Appointing the Prime Minister by way of a Dewan Rakyat is already messy. Can you imagine the debate that will ensue on the election of the Speaker? Let us not forget that Tan Sri Azhar Harun’s appointment two years ago is not without controversy.

After the appointment of the Speaker, the Dewan Rakyat needs to regulate its procedure by passing the Standing Order under Art. 62(1), Federal Constitution.

In other words, once the Dewan Rakyat first meets after the election, we cease to have a Prime Minister and a Yang di-Pertua Dewan Rakyat. Unless they are re-appointed by the Yang di-Pertuan Agong and by the Dewan Rakyat respectively.

Unlike Cabinet ministers, deputy ministers, and Parliamentary Secretaries, the Prime Minister does not hold office at the pleasure of the Yang di-Pertuan Agong. Unless he voluntarily resigns, the prime minister can only be removed with a vote of no confidence – and the Yang di-Pertuan Agong refusing to consent to the dissolution of Parliament (yes, another election).

Likewise, the Speaker must willingly resign or be removed by the Dewan Rakyat through a resolution.

IV. Other Obstacles for a Special Session of Parliament

The most glaring obstacle is the lack of constitutional provision that allows the summoning of a special session of Parliament. “Special session” is merely a colloquial term.

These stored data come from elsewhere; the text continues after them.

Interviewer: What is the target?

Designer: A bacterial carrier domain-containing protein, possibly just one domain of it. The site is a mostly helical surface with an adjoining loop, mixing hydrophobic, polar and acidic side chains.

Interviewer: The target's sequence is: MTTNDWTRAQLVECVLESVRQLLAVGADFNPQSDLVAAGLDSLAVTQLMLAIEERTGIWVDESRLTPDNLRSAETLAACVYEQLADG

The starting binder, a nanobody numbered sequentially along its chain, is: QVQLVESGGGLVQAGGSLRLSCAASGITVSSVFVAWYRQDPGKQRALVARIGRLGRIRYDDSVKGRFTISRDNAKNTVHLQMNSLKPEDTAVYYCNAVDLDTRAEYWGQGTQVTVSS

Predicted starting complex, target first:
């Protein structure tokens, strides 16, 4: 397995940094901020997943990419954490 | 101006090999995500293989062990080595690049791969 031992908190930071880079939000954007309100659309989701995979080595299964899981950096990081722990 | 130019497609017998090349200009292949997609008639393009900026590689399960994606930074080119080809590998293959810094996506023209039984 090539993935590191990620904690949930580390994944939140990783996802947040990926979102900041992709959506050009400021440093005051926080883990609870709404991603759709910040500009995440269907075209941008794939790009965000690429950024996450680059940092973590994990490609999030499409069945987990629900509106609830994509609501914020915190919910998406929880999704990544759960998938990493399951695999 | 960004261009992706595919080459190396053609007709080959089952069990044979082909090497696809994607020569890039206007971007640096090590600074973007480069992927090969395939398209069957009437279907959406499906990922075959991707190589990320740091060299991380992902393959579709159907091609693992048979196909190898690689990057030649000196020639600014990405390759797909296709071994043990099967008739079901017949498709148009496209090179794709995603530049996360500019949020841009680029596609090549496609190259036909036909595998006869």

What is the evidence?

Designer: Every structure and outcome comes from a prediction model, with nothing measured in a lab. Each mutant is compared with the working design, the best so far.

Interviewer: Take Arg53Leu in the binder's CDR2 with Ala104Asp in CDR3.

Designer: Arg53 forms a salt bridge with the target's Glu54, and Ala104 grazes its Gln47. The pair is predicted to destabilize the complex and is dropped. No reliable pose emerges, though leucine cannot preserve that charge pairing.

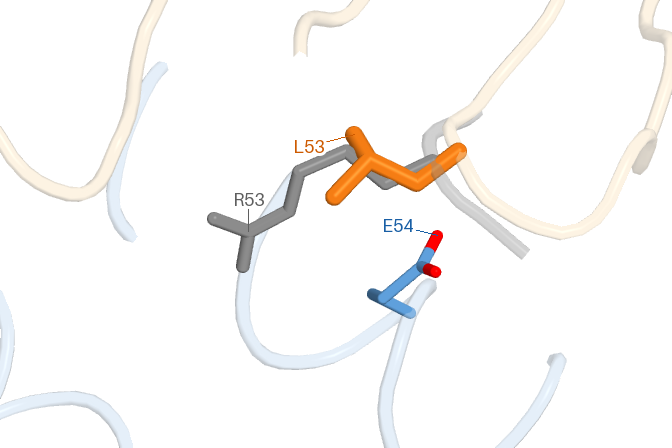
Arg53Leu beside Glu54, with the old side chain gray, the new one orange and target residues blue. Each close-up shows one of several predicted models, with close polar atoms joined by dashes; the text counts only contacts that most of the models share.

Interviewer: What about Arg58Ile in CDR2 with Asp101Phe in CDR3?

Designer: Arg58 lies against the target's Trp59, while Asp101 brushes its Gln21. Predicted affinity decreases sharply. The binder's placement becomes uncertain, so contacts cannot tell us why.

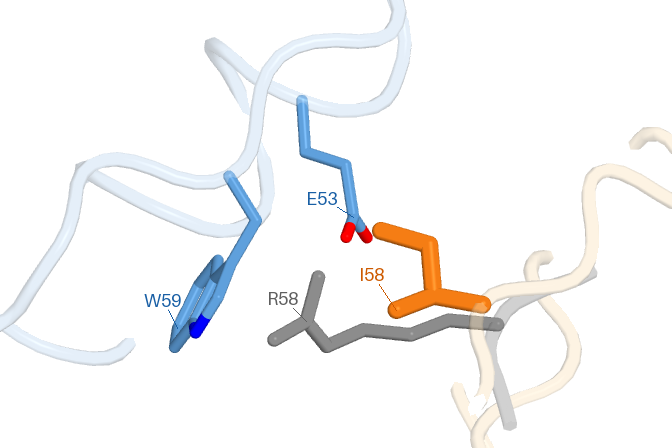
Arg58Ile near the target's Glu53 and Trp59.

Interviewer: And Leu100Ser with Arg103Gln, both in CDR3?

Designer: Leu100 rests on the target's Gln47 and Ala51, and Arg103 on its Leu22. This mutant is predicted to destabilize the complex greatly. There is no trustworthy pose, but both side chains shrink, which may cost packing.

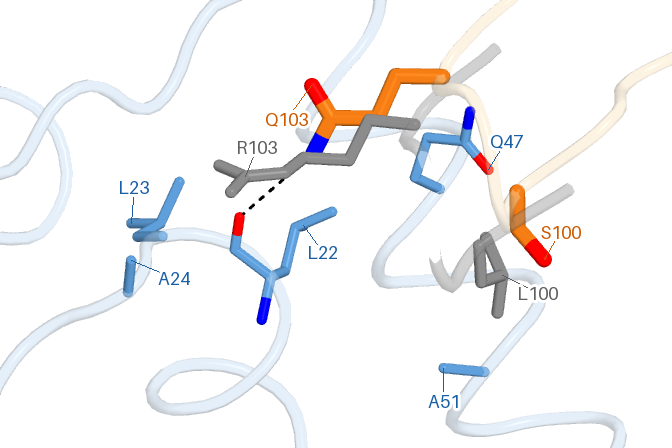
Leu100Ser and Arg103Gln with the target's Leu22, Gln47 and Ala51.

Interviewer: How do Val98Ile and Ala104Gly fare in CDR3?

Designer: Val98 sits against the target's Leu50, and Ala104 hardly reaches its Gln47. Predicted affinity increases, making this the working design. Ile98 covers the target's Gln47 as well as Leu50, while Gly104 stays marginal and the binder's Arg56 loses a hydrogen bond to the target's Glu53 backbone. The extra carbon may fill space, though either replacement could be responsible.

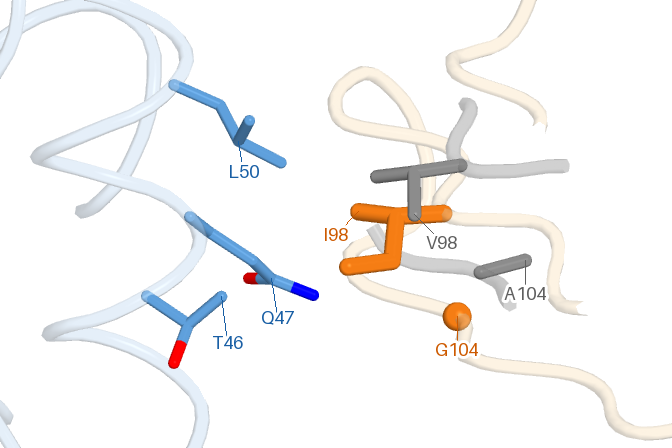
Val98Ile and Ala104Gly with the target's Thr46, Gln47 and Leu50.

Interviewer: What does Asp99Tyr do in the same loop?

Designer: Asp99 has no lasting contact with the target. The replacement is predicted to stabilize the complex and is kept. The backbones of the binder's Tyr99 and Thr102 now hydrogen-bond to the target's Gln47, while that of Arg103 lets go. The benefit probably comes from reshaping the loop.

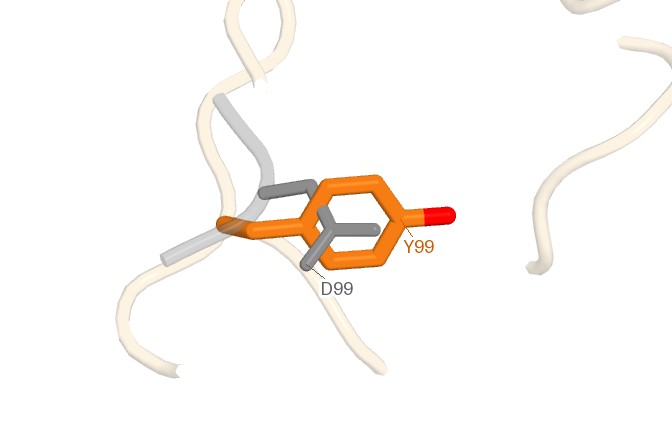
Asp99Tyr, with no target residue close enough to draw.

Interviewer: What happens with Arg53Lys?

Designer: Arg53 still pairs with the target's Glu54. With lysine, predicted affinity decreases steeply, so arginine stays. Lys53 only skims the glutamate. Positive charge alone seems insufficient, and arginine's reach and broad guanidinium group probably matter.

Once Dewan Rakyat meets, the existing provisions are in force and applicable.

Conclusion

So far, we have examined the question from a legal perspective. We have not explored the political implications as well as economic implications of these routes.

The Federal Constitution is clear on what needs to happen: the Yang di-Pertuan Agong has the discretion to appoint any member of the Dewan Rakyat “who in his judgment is likely to command the confidence of the majority of the members of that House”.

What His Majesty is trying to do is ensure that the Prime Minister – and the Government elected – would last as long as possible in the coming five years. He is looking for a sustainable solution to a situation that Malaysia has never seen before. At the same time, His Majesty is doing his best to ensure that while he discharges his constitutional duties, he does so above partisan politics while respecting the parliamentary democratic spirit that we have in Malaysia.